"I was diagnosed with Type One Diabetes at the end 1997, at the age of precisely 40. I have, therefore, lived about half of my adult life with the condition. I now find it quite hard to remember what life was like without diabetes, but I can genuinely say that I have not just survived, but prospered in a life with this incurable condition.
Adrian says Type 1 diabetes is just another of life's complications
When I was diagnosed our children were 12, 10 and 7, so I was leading a busy family life at the time of diagnosis. Diabetes doesn’t stop a full, busy and happy family life. We have taken numerous holidays and days out in the UK and in mainland Europe, often involving much driving, and I think we have always done everything that a family would want to do.
So here’s my message for any newly-diagnosed Type Ones. It’s a shock when it happens. Diagnosis with diabetes can seem very negative, with lots of “don’ts” and “can’ts” and to be fair, medical people have to make sure you keep yourself well and don’t do anything to make things worse.
So how about a dozen positives:
- It won’t kill you.
- It won’t even make you feel ill much of the time.
- It won’t stop you doing anything.
- You can eat whatever you want.
- You can refuse food you don’t want and blame diabetes – nobody will dare argue.
- You’ll get free prescriptions for life.
- You’ll get regular health checks for life.
- You get some really cool techie stuff: pumps, meters etc.
- You can eat sweets and claim it’s a medical necessity. (it sometimes is)
- You can get out of a boring meeting by claiming your blood sugar is low/high.

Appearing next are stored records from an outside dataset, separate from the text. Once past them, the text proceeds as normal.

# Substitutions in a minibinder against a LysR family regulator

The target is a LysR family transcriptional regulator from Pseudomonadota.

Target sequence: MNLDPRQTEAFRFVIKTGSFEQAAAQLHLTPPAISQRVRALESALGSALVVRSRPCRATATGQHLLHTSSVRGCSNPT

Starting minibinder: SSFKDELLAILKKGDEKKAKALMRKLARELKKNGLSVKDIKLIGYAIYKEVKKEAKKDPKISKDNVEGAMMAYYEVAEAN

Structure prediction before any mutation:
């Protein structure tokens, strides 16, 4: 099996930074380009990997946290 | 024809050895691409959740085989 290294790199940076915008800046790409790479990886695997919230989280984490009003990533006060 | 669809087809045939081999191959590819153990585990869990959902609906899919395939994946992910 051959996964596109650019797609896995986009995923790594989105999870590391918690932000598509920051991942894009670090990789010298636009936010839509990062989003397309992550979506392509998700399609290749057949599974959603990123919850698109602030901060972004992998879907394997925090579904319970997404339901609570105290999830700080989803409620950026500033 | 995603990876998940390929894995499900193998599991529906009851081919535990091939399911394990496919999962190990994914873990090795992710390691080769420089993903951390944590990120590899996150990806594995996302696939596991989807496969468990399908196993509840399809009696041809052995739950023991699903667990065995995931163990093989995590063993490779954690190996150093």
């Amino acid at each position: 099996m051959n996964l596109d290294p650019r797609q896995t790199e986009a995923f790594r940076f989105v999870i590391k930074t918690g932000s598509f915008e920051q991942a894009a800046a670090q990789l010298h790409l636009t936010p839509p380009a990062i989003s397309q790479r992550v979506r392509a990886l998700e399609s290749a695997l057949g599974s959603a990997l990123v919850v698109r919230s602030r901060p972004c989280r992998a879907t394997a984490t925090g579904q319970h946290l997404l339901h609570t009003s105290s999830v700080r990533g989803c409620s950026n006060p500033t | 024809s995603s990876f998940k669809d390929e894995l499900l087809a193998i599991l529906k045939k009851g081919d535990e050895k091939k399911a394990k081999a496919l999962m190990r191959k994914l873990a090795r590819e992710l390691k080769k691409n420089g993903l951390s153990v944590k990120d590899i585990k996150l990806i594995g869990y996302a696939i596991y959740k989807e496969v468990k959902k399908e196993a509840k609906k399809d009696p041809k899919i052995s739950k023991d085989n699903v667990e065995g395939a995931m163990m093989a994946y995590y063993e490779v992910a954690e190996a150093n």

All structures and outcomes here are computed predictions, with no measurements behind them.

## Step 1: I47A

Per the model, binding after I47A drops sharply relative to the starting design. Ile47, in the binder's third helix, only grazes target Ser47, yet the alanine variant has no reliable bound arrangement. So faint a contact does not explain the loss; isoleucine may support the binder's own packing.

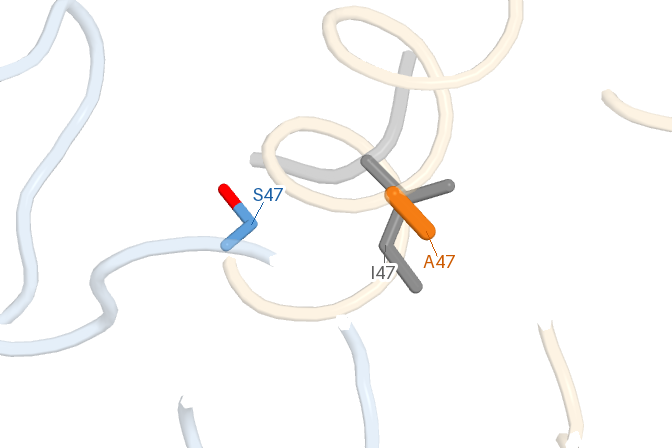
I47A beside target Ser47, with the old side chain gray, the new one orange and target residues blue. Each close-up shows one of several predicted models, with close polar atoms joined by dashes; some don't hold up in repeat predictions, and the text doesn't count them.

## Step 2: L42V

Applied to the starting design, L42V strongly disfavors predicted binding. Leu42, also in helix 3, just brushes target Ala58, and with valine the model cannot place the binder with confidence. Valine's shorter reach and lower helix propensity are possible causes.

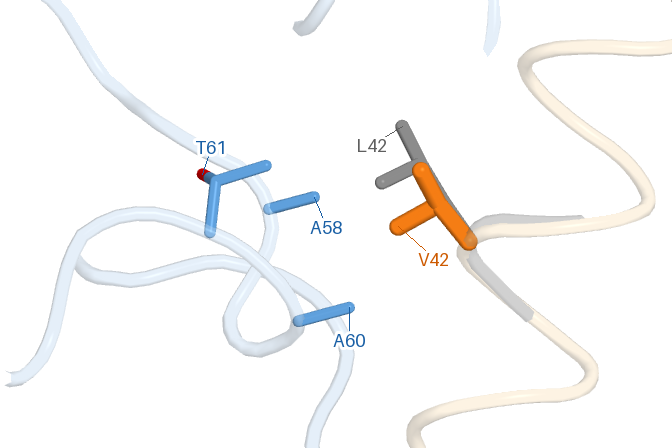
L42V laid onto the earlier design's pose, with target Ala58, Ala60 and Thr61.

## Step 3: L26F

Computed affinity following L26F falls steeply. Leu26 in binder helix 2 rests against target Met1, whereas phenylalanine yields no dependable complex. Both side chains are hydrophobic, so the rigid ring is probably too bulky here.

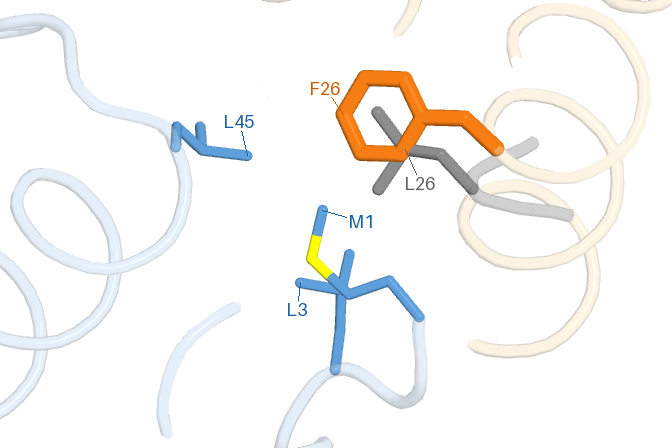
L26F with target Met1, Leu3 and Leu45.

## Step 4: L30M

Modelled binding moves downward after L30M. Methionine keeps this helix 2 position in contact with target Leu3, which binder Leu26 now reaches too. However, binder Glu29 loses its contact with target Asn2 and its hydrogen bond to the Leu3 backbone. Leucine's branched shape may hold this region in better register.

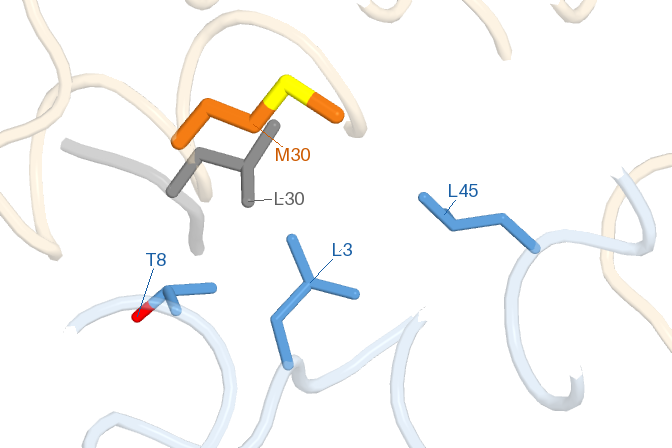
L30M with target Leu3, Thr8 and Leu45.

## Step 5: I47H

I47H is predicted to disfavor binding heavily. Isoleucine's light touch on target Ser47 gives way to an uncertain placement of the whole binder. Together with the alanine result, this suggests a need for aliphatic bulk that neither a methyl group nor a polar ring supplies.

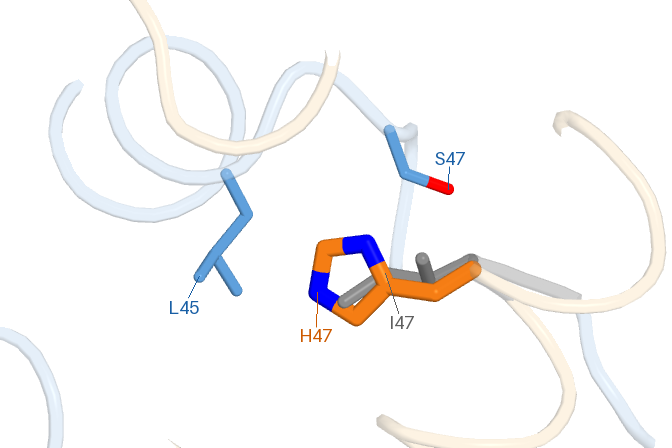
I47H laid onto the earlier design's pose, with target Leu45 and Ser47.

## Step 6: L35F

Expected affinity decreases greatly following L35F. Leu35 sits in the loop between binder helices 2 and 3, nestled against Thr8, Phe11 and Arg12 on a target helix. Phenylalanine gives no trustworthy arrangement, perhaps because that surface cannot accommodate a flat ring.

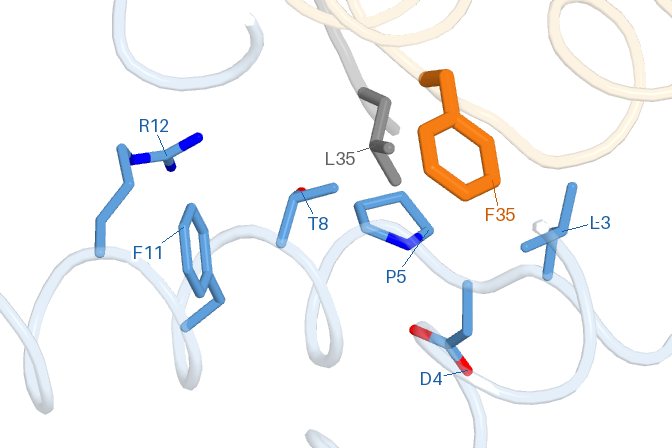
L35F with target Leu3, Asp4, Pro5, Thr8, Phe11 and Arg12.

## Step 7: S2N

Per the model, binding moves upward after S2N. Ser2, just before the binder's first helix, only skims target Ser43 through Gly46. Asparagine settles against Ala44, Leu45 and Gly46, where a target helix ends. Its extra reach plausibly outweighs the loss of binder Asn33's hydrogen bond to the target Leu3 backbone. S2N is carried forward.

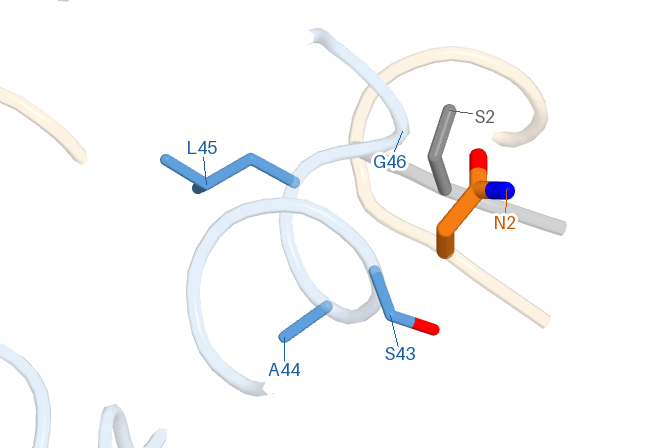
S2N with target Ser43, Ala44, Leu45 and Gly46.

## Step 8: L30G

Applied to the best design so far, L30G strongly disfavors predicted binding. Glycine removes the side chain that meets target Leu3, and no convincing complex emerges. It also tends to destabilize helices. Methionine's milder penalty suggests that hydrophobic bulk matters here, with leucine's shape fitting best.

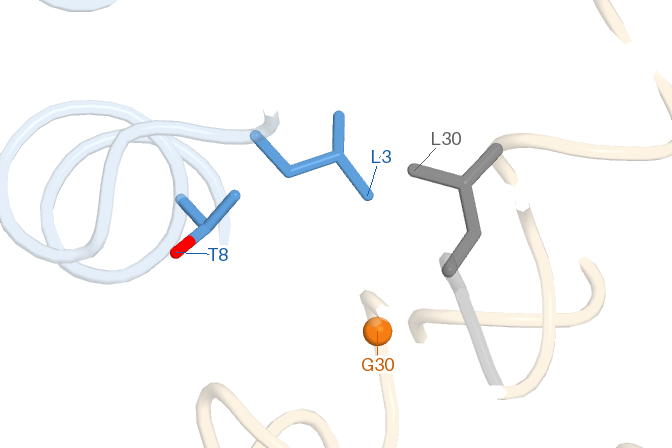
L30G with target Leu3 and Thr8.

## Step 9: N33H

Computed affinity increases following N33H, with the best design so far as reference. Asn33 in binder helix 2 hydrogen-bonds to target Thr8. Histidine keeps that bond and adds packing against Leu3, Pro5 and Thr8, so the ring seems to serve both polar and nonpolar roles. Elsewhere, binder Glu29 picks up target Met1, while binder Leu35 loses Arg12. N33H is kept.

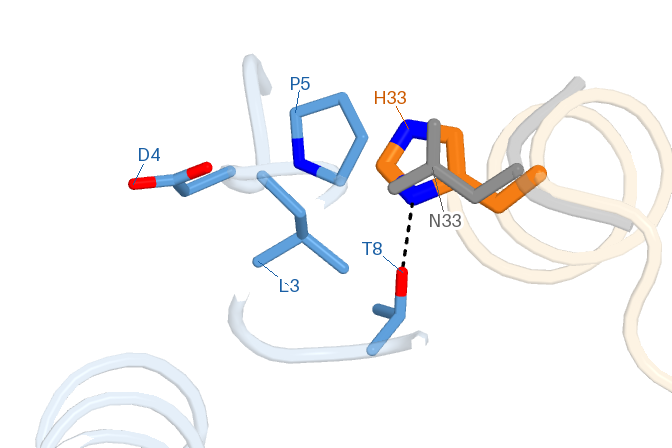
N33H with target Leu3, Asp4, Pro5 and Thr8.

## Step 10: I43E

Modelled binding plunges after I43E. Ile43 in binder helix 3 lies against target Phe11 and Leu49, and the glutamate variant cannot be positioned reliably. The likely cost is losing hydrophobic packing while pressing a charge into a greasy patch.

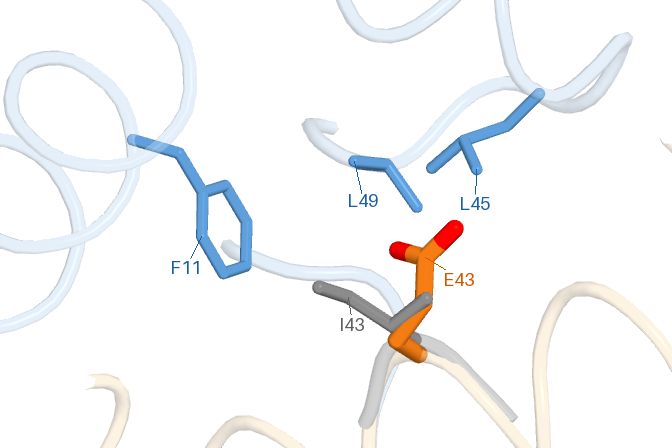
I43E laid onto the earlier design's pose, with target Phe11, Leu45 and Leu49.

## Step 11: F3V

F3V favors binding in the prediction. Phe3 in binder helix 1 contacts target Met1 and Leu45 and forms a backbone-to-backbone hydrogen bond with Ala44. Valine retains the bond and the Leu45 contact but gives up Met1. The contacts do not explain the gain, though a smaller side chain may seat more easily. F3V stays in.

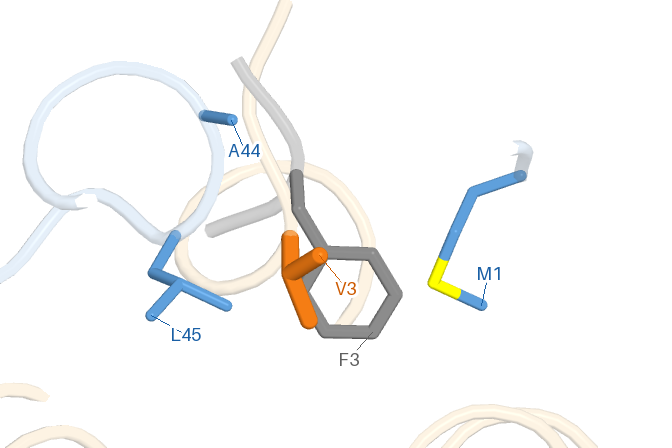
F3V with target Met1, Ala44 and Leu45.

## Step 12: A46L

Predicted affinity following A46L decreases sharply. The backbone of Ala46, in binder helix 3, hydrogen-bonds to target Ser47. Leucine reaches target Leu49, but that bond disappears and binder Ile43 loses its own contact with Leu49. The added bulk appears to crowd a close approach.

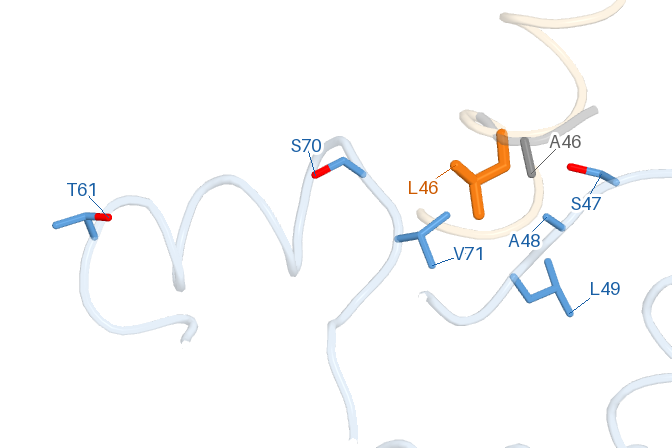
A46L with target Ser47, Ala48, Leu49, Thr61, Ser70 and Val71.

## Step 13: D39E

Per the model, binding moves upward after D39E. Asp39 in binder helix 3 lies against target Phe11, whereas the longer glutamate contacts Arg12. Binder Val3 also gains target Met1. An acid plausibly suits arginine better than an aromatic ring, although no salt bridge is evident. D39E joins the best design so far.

- You will meet the most awesome people, your fellow diabetics.
I have lived and thrived with diabetes for almost 19 years. Diabetes caused a few weeks of adjustment, with some anxiety – more on the part of my family and friends than me, if the truth be told. But very soon after diagnosis, I resumed the busy and active life that I had always led, and I’ve just carried on that way.
Managing my condition is just a small part of personal care, no different from washing, shaving, going to the loo, getting dressed etc. It fits around what I do just like those other life’s essentials do. I’m not perfect at it, but I manage pretty well. I am hoping to be offered aDAFNE courseat some time, as I still have much to learn about the effect of different foods on blood glucose levels, but apart from that I rely largely on knowledge and support from my fellow Type Ones.
Diabetes doesn’t make your life any worse than it was before. It just adds a complication, like so many other complications that life throws at you at various stages.
So my advice for anyone diagnosed with diabetes: find someone else out there who knows what it’s all about and connect with them. A problem shared is a problem halved? Well, as far as I’m concerned, a “problem” shared stops being a problem and becomes a source of friendship, support, fun and much laughter."